Это «наконец-то», подумал доктор, было намеком, показывающим, что сплетники в Трое уже заинтересовались тем, что природа не торопится устроить так, чтобы под крышей «Розы и якоря» раздавался топот маленьких ножек; а если он верно судил об обитателях Троя, то скоро там станут шептаться и об открытом разрыве между мужем и женой. Доктор благоразумно воздержался от комментариев, ничего не ответив на слова своей экономки. Обогнув дом, он поднялся по садовой лестнице и вошел в библиотеку через эркер, намереваясь напугать посетителя и одновременно сделать так, чтобы ему прямо в лицо бил солнечный свет. Замысел доктора удался. Марк Льюворн неловко поднялся на ноги, не успев придать лицу надлежащее выражение. Мона была права, выглядел он действительно неважно. Можно даже сказать, представлял собою печальное зрелище: опущенные плечи, взгляд больной собаки, руки, неуклюже прижатые к бокам.
— Итак, Льюворн, чем могу служить? Насколько я понимаю, вы не больны, иначе бы удосужились узнать, что я принимаю с шести до семи.
Доктор Карфэкс был резок. Вряд ли стоило быть обходительным с человеком, который не блещет воспитанием.
Хозяин гостиницы зашаркал ногами.
— Простите, что побеспокоил вас, доктор, — сказал он, — но это личное дело, не имеющее никакого отношения к моему здоровью… вернее, прямого отношения: при таких огорчениях и потере сна я не удивлюсь, если уже немного похудел.
— Вам не вредно и похудеть, — отрезал доктор. — Мужчины в вашем возрасте чаще умирают от избыточного веса, нежели по какой-то другой причине. Переходите к делу. В чем оно состоит?
Марк Льюворн сначала посмотрел на потолок, потом — на пол и наконец перевел полный отчаяния взгляд на своего собеседника.
— Моя жена, — ответил он, — она разбивает мне сердце.

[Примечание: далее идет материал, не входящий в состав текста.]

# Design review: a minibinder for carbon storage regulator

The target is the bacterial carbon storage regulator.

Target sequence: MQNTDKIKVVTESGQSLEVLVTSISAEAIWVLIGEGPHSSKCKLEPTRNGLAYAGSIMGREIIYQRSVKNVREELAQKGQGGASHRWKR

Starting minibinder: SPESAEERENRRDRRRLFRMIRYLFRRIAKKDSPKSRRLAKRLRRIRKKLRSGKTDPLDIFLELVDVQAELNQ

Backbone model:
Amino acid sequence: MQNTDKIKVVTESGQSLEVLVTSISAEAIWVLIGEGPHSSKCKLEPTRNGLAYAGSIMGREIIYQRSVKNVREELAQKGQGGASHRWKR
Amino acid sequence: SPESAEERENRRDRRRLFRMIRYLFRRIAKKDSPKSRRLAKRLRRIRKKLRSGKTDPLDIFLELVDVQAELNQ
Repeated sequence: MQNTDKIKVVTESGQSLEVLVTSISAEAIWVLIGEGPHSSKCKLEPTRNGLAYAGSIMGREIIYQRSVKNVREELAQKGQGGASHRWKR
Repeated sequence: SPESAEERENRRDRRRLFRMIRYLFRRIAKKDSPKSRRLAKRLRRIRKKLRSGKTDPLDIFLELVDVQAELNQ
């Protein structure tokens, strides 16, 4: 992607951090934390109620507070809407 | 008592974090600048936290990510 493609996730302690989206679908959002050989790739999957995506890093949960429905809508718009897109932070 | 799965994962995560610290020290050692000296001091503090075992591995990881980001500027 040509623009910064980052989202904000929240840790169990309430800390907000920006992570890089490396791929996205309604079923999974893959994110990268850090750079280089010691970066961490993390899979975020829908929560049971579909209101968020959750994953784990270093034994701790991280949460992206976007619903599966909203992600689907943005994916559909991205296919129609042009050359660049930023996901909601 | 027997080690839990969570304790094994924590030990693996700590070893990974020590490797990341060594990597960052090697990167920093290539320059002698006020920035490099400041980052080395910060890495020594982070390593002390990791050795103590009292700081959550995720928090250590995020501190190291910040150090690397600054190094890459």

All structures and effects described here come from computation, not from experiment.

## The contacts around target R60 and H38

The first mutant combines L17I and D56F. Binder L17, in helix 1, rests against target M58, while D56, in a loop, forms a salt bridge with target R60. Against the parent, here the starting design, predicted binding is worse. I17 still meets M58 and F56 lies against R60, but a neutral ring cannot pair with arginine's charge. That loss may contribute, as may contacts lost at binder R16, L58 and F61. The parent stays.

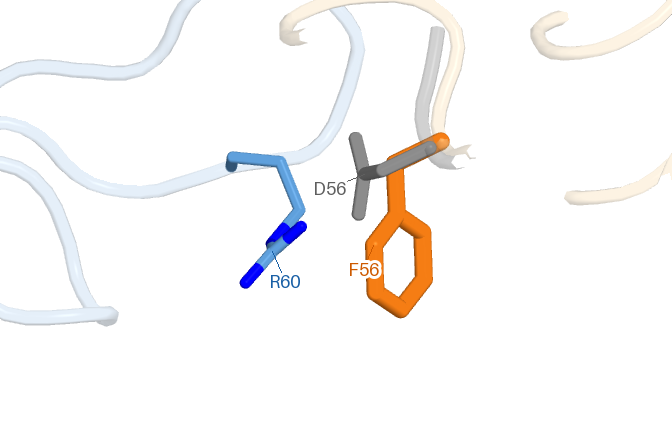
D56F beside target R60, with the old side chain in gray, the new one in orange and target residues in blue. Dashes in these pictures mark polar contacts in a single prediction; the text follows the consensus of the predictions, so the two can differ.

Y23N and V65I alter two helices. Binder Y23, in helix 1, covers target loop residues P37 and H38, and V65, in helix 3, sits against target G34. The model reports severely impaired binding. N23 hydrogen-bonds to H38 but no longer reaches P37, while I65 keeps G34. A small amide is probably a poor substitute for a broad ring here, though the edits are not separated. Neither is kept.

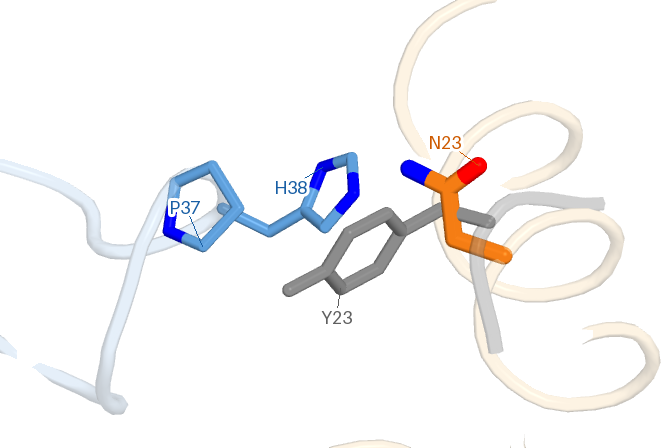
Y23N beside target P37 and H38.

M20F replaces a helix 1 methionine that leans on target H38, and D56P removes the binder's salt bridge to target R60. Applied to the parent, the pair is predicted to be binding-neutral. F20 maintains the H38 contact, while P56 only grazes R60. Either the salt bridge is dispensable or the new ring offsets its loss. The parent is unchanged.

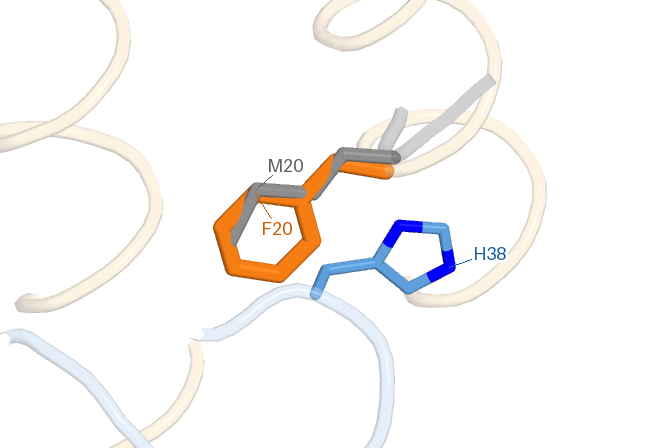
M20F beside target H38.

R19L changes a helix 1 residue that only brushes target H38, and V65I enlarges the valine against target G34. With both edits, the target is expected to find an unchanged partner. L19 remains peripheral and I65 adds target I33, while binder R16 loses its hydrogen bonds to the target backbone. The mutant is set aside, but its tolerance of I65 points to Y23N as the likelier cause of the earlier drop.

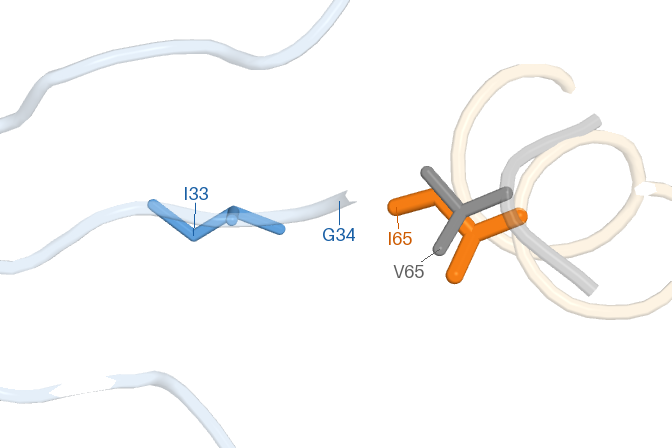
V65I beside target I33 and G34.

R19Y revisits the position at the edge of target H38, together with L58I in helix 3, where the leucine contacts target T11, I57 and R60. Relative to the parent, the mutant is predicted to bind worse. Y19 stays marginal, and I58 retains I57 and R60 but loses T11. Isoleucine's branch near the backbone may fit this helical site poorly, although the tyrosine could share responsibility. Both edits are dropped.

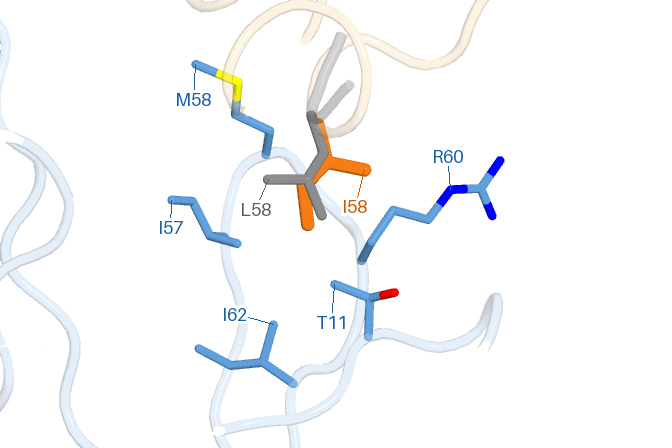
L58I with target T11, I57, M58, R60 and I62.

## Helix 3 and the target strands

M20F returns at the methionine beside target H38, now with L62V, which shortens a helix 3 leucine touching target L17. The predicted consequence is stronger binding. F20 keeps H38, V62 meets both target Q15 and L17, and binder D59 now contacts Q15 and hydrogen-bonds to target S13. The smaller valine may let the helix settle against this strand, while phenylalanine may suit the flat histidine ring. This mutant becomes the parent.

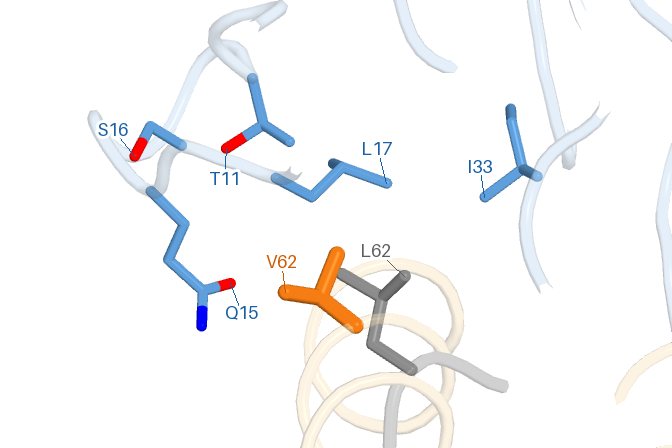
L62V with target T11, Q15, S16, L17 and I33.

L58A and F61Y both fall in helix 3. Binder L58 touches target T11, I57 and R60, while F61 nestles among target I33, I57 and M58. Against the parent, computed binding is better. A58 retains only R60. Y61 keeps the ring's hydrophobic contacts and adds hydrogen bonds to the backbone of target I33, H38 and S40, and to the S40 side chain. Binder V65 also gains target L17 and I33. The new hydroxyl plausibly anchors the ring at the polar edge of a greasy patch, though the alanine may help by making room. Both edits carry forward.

Доктор Карфэкс перешел от эркера к камину и, стоя спиной к каминной решетке, за которой не горел огонь, начал рыться в карманах в поисках трубки и спичек. Это давало ему возможность собраться с мыслями, а незваному гостю — обрести равновесие.
— Много лет тому назад, — сказал он наконец между затяжками (поскольку эта трубка медленно раскуривалась), — я, будучи студентом, написал работу о природе и функции сердца. И могу вас заверить (а мое мнение подтверждено величайшими авторитетами в области медицины): данный орган сконструирован таким образом, что можно смело отвергнуть вероятность того, будто он способен разбиться. Или, если вы игрок, то такая возможность составляет миллион против одного.
Это утверждение ни в коей мере не успокоило хозяина гостиницы.